Среди прочего они повторяли: «Мы собираемся отправиться в далекое путешествие и попытаемся пройти через игольное ушко», «Мы собираемся плыть как крошечная частица в этой безбрежности вокруг нас», «Мы собираемся превратиться в летающего змея и слиться с космосом», «Мы собираемся путешествовать вместе с эманациями космического паука».
Каждое из этих объяснений в свое время сопровождалось уроками и упражнениями. Однажды я с жалобой спросил дона Мельчора о том, почему их система передачи знания устроена так, что информация все время дается маленькими каплями, и он ответил:
— Бесполезно было бы давать тебе информацию, которая не имела бы никакого значения для тебя. Это было бы все равно, что вообще ничего не давать. Объяснения приходят только следом за возможностями ученика их понять.
Например, когда животных в зоопарке кормят фруктами, эти фрукты замораживают в куски льда. Это не позволяет животным проглотить их за один присест, и им приходится есть их мало-помалу. Точно так же ты должен поступать учитель — маленькими кусочками давать своему ученику знание, чтобы тот мог усвоить его и не заработать себе несварения, — он засмеялся над собственной шуткой.
В качестве особого упражнения, в сновидении нас иногда приводили в одно место, которое они называли «краем света». Сначала я воспринимал его в виде громадной пещеры, однако после нескольких визитов туда я начал его видеть как тоннель желтоватой энергии. Мы как будто плавали в море мерцающего света, дальше которого уже ничего не было — только желтоватое сияние.
Этот последний бастион они иронически называли дверьми на небеса. В более формальных разговорах, тем не менее, они говорили об этом перцептуальном барьере как о вратах к свободе или вратах в бесконечность.
— Достичь этого места в сновидении — это большой поступок, — однажды сказал дон Мельчор. — Однако чтобы это стало настоящим подвигом воина, ему следует прийти туда целиком, со всем своим телом.
Только лишь услышав эти слова, я почувствовал внутри спазм. Одна только мысль о том, чтобы попасть туда в физическом теле, приводила меня в содрогание.
В кругу учеников мы много раз обсуждали предстоящее путешествие стариков и осторожно взвешивали наши возможности выжить как группы, когда однажды нас оставят одних, наедине с собственной судьбой.
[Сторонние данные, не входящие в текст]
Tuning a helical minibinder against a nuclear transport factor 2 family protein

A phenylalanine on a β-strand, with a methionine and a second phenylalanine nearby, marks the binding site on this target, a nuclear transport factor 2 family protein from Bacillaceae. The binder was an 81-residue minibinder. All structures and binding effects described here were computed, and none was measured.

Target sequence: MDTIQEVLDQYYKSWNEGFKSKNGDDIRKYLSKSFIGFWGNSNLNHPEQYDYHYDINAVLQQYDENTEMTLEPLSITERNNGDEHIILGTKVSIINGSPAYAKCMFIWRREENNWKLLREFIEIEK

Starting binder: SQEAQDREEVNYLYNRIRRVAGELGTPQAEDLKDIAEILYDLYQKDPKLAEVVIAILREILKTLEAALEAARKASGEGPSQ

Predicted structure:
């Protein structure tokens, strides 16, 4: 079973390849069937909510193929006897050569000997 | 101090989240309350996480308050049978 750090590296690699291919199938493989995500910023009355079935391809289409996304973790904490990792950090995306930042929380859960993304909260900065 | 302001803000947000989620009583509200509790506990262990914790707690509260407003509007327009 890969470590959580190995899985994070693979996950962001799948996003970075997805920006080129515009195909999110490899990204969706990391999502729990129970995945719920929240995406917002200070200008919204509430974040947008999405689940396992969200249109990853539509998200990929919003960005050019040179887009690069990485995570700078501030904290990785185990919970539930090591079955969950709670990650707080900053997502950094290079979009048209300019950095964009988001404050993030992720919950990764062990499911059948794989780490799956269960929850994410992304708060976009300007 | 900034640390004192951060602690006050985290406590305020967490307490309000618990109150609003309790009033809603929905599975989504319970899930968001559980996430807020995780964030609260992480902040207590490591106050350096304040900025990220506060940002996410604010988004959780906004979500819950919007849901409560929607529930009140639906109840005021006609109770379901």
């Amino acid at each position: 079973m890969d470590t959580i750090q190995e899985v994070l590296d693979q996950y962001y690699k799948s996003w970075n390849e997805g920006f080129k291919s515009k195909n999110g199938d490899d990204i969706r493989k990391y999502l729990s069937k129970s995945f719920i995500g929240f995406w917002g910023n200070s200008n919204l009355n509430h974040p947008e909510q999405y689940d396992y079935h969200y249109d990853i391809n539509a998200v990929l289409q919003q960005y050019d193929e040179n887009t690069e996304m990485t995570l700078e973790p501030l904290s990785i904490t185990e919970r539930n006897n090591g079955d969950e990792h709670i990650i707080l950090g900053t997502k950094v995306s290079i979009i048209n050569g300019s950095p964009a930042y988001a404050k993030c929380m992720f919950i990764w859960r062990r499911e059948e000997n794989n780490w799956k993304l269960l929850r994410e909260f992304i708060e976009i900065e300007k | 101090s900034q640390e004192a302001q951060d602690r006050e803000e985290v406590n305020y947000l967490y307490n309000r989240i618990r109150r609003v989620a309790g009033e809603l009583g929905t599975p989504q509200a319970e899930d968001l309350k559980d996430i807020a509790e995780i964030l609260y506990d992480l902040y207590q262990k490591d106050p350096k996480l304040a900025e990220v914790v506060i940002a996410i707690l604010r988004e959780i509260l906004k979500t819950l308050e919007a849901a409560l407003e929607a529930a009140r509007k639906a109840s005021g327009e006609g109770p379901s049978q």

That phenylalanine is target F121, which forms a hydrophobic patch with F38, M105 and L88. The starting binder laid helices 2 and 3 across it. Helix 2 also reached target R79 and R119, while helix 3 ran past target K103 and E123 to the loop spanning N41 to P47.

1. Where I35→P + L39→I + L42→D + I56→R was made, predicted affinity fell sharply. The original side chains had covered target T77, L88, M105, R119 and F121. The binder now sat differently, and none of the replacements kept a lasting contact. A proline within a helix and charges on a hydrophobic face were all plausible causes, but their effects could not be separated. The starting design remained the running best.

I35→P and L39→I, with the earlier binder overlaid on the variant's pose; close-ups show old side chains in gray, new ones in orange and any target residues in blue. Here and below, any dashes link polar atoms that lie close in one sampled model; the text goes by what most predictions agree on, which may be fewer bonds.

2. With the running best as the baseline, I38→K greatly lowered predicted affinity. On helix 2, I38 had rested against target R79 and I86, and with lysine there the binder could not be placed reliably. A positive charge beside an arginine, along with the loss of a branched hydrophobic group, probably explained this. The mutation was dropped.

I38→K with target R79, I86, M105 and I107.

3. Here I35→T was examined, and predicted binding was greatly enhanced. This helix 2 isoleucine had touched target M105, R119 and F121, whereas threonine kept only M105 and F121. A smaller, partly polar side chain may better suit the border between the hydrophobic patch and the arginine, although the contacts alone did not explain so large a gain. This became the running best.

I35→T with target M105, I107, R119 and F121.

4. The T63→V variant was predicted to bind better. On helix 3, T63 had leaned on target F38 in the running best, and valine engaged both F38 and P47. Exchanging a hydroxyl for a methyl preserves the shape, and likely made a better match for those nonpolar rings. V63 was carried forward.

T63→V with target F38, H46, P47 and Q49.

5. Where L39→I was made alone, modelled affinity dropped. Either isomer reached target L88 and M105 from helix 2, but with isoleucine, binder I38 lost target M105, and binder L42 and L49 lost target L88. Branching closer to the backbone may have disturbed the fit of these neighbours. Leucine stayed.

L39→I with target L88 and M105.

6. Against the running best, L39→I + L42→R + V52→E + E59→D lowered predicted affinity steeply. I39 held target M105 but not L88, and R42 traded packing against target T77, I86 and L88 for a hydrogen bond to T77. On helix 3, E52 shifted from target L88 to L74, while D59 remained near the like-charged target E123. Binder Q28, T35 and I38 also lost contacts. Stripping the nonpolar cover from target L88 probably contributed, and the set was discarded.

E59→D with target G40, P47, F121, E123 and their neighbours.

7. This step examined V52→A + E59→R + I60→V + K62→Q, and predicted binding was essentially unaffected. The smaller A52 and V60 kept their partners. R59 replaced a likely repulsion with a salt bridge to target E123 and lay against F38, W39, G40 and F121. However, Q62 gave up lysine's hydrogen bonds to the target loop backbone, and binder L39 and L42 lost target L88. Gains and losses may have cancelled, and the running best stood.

Мы проводили годы, понимая, что время приближается, однако точного дня никто не знал. Поэтому, когда дон Мельчор однажды сообщил нам, что настает его последний день на этой Земле, мы были полностью перепуганы. Услышав это, я почувствовал, как дрожь пробежала по всему моему телу. Сравнение, которое приходит мне сегодня на ум — это чувства приговоренного преступника, который хоть и знает о том, что его ждет, тем не менее, испытывает неожиданный страх, когда его роковой день вдруг наступает.
В тот последний день он собрал всех нас и сказал:
— Друзья мои, теперь мы научили вас всему, чему должны были. Настало время всем нам сказать свое последнее прощай, так как завтра мы отправляемся в свое последнее путешествие. От каждого из вас будет зависеть то, что вы сделаете с тем знанием, которое вам было передано.
Мы продемонстрировали вам пример сострадания и помощи ближнему, и мы показали вам тот путь, которому следовали многие поколения целителей. Теперь нам осталось продемонстрировать вам последнее — нашу веру. Завтра мы собираемся взлететь на крыльях пернатого змея.
Это обязательный шаг, который мы все должны однажды совершить, тем или иным образом, добровольно или против воли. После целой жизни подготовки маги уходят навстречу смерти, вооруженные безупречным перепросмотром своих жизней, и она позволяет им исчезнуть и пройти к свободе — так, будто они никогда не существовали.
Вам, мои дорогие друзья, предстоит быть свидетелями нашего ухода, так же как и нам когда-то пришлось проводить своих учителей.
Он имел в виду осуществление последнего перехода — того, из которого не возвращаются. Карлос говорил об этом момент как об отправке в окончательное путешествие. Целители называли это полетом змея. Они говорили мне, что для магов это было кульминацией целой жизни борьбы.